Inflation has pushed interest rates higher than in the eurozone, and high exposure to gas prices also means Britain's economy has been hit harder than others by the Iran war.

Starmer is also seen as failing to tackle the dominant political issue of illegal immigration – despite net migration figures falling – which has boosted the ratings of anti-immigration party Reform UK.

Many of these issues – the after-effects of the Covid-19 pandemic and Brexit, and the current impact of the Iran war – are not Starmer’s doing but impact his popularity nonetheless.

It is “quite plausible that, for various reasons, we're in such an anti-politics moment that pretty much any prime minister would be deeply unpopular”, Johns says.

Many Labour MPs now fear that Starmer has become so deeply unpopular that if he continues to lead the party he will erode any chance of its success in future elections and hand the premiership to Reform UK leader and Brexit-backer Nigel Farage.

Reform UK leader Nigel Farage poses to show off his socks as he visits a polling station in Walton-on-the-Naze, eastern England on May 7, 2026. © Chris Radburn, AFP


Starmer is “effectively toxic”, Torbitt says, adding it’s time for him to “do the selfless thing and hand over to somebody else”.
‘Ambitious programme’

But the prime minister – in one of the bolder moves of his career – is so far refusing to go.

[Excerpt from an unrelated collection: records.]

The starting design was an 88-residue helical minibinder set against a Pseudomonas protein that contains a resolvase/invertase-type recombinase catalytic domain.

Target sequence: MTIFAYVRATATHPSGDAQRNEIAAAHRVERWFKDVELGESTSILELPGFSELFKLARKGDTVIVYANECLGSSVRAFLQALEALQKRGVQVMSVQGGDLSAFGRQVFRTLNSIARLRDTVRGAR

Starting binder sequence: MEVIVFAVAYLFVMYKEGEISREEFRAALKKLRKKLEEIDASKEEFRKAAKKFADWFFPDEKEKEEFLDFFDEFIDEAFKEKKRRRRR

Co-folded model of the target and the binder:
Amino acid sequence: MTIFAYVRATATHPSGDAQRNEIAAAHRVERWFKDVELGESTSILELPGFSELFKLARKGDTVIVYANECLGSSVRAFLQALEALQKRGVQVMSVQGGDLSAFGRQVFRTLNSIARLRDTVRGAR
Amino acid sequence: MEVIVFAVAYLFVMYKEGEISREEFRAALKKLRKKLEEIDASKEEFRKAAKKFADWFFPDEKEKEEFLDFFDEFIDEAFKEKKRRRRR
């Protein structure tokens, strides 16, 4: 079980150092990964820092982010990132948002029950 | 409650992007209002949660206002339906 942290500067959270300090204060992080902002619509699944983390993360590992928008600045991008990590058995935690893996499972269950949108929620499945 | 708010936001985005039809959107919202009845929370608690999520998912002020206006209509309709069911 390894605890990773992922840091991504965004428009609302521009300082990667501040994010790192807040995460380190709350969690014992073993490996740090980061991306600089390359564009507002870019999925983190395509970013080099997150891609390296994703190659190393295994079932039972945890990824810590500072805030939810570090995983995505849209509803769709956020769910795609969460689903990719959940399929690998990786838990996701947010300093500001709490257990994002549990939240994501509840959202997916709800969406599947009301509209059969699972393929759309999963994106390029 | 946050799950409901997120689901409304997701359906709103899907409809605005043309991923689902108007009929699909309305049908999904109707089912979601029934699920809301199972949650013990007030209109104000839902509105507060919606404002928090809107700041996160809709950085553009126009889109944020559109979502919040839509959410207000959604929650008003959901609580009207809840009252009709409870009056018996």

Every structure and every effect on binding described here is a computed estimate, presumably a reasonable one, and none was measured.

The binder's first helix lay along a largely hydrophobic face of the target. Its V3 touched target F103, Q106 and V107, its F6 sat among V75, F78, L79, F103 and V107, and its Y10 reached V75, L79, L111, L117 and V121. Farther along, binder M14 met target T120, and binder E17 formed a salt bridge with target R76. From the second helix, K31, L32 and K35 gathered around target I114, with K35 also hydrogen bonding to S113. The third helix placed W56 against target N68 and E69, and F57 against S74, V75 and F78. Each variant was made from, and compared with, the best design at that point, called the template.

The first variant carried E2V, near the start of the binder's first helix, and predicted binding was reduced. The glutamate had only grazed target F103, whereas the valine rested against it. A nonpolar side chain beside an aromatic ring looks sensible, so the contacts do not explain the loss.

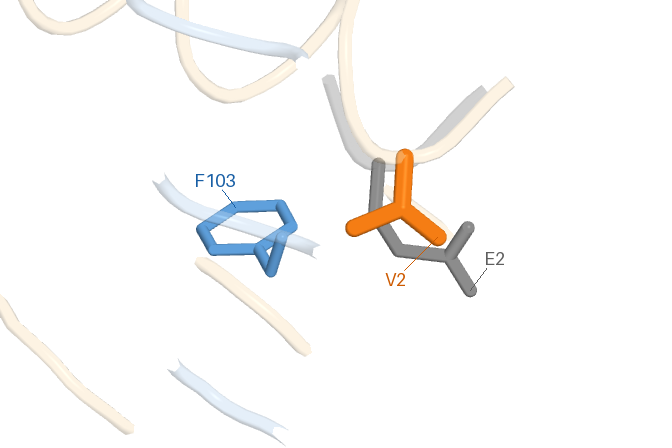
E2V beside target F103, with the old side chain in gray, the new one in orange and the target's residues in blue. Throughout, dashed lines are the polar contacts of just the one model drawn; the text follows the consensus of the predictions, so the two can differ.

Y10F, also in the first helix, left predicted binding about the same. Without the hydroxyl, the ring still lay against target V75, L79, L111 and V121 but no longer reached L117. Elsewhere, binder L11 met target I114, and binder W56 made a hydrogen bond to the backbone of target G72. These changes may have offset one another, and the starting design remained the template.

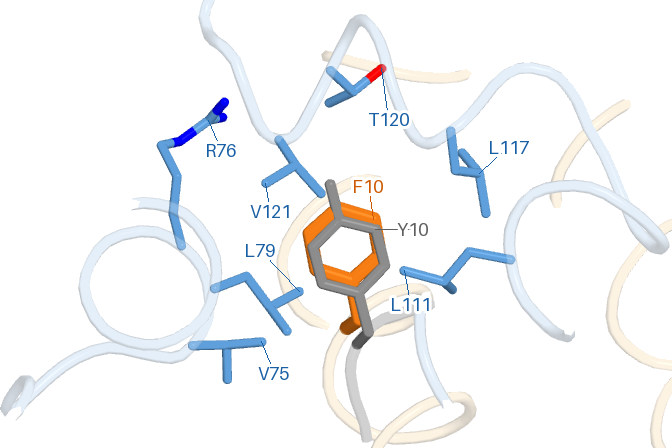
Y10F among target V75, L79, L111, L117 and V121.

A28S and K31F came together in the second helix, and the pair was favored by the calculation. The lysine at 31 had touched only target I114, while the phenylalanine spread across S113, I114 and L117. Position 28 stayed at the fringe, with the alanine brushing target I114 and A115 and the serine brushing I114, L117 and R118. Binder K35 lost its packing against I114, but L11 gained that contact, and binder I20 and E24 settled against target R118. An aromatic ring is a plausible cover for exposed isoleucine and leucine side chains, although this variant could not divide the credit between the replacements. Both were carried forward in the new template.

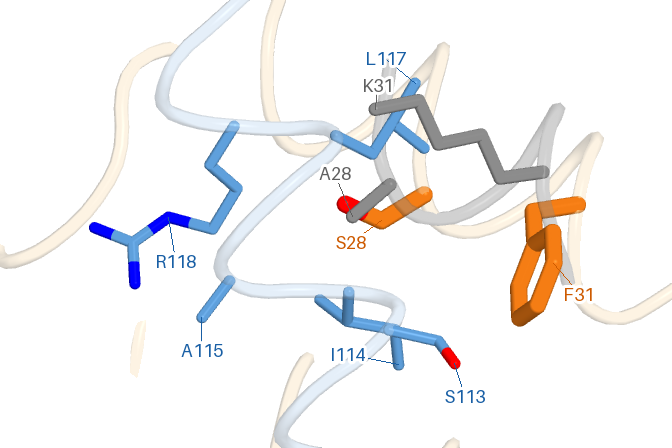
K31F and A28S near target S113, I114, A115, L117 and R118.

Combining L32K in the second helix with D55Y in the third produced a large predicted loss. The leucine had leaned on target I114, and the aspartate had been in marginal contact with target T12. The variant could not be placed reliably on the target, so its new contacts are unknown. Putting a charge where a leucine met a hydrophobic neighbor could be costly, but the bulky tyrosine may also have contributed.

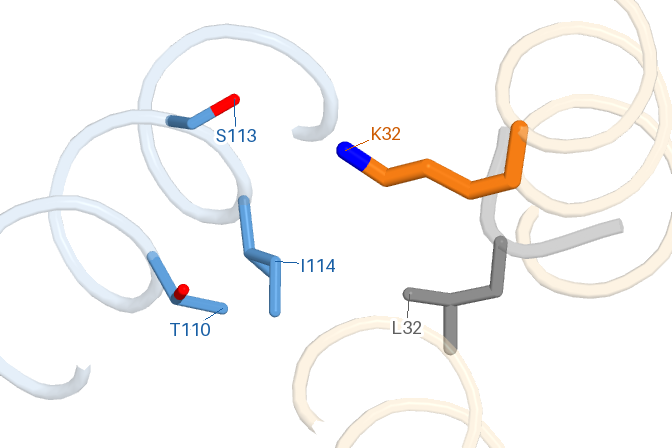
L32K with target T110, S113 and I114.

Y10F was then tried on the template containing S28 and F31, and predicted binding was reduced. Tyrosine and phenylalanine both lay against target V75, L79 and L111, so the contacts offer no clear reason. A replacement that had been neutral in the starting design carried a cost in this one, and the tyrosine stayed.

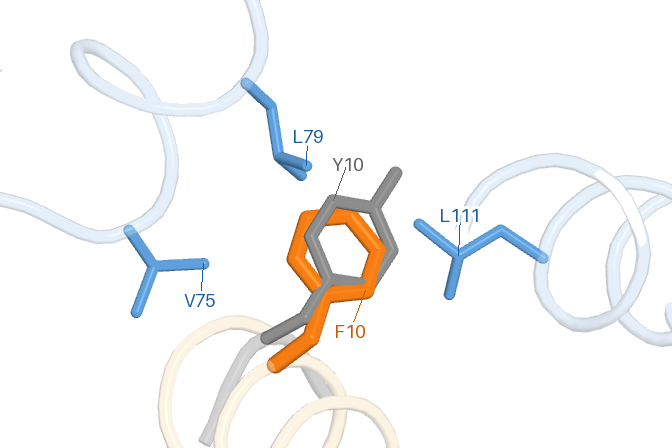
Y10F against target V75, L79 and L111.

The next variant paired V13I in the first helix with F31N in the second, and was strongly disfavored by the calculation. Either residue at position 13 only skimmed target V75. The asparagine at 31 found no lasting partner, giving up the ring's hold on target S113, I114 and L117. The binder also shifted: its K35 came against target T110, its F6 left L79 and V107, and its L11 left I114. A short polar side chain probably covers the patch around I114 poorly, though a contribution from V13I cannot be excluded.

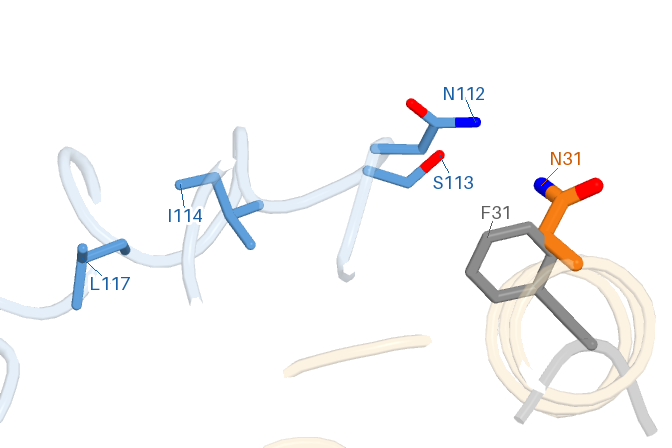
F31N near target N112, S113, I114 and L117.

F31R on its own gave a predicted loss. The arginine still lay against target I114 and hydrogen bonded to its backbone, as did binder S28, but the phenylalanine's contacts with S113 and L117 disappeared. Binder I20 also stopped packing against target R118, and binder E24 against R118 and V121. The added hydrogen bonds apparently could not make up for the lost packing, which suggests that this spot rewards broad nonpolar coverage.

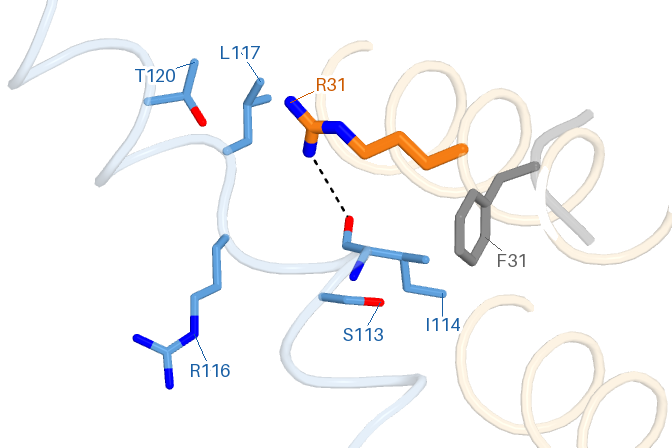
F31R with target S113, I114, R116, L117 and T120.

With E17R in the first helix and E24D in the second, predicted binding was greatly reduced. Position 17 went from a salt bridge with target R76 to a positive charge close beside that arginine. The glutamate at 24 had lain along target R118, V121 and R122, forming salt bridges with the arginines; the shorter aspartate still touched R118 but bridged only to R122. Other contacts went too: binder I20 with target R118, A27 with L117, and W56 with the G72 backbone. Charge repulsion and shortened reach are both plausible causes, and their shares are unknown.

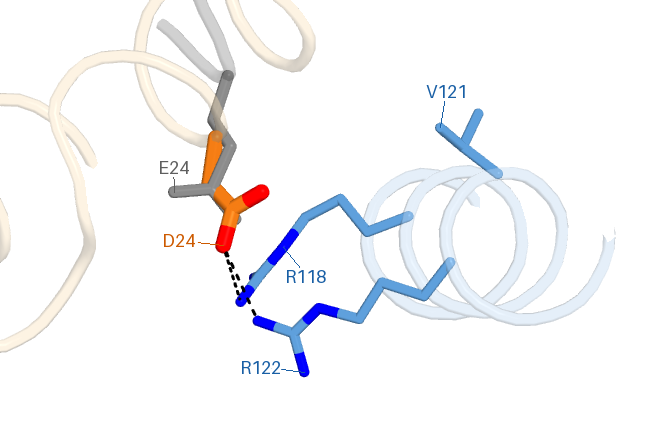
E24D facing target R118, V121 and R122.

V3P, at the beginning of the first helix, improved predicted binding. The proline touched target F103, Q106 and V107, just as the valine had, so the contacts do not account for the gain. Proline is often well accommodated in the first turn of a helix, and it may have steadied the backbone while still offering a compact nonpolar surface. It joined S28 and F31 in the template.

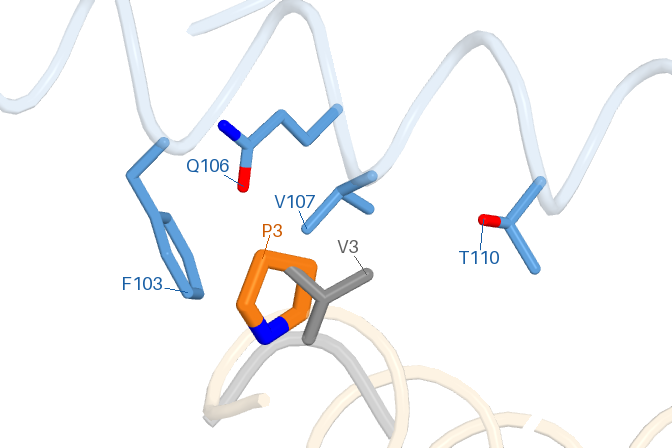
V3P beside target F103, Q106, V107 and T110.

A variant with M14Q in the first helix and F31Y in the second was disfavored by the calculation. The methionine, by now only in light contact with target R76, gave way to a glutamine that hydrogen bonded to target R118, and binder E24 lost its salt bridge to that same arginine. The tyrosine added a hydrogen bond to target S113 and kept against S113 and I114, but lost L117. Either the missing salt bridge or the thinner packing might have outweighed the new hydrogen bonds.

This is perhaps because Tuesday’s challenge to his leadership came at an unusual time, just one day ahead of the annual King’s Speech during which the monarch opens parliament by reading a speech written by the government – in this case, Starmer’s – officialising its policies.

The event is one of the major set pieces of UK politics, and this year provided a chance for the chronically embattled Starmer to make good on a pledge Monday that his government would be "better" and bolder.

In the introduction Starmer vowed to move "with greater urgency" on an "ambitious programme" to make Britain "stronger and fairer".


King Charles III lays out UK government agenda as Starmer's job hangs in the balance

© France 24
04:16

Proposals included deepening Britain's relationship with the European Union, fully nationalising British Steel, reforming the asylum system, lowering the voting age to 16 and cracking down on ticket touts.

It remains to be seen whether Starmer will be around to implement them – but any successor may face similar difficulties, Johns says.

“Given that the economic outlook is bleak and it's hard to see where good news is coming from, I don't think anyone would find it easy to be a popular Labour prime minister in the short or medium term.”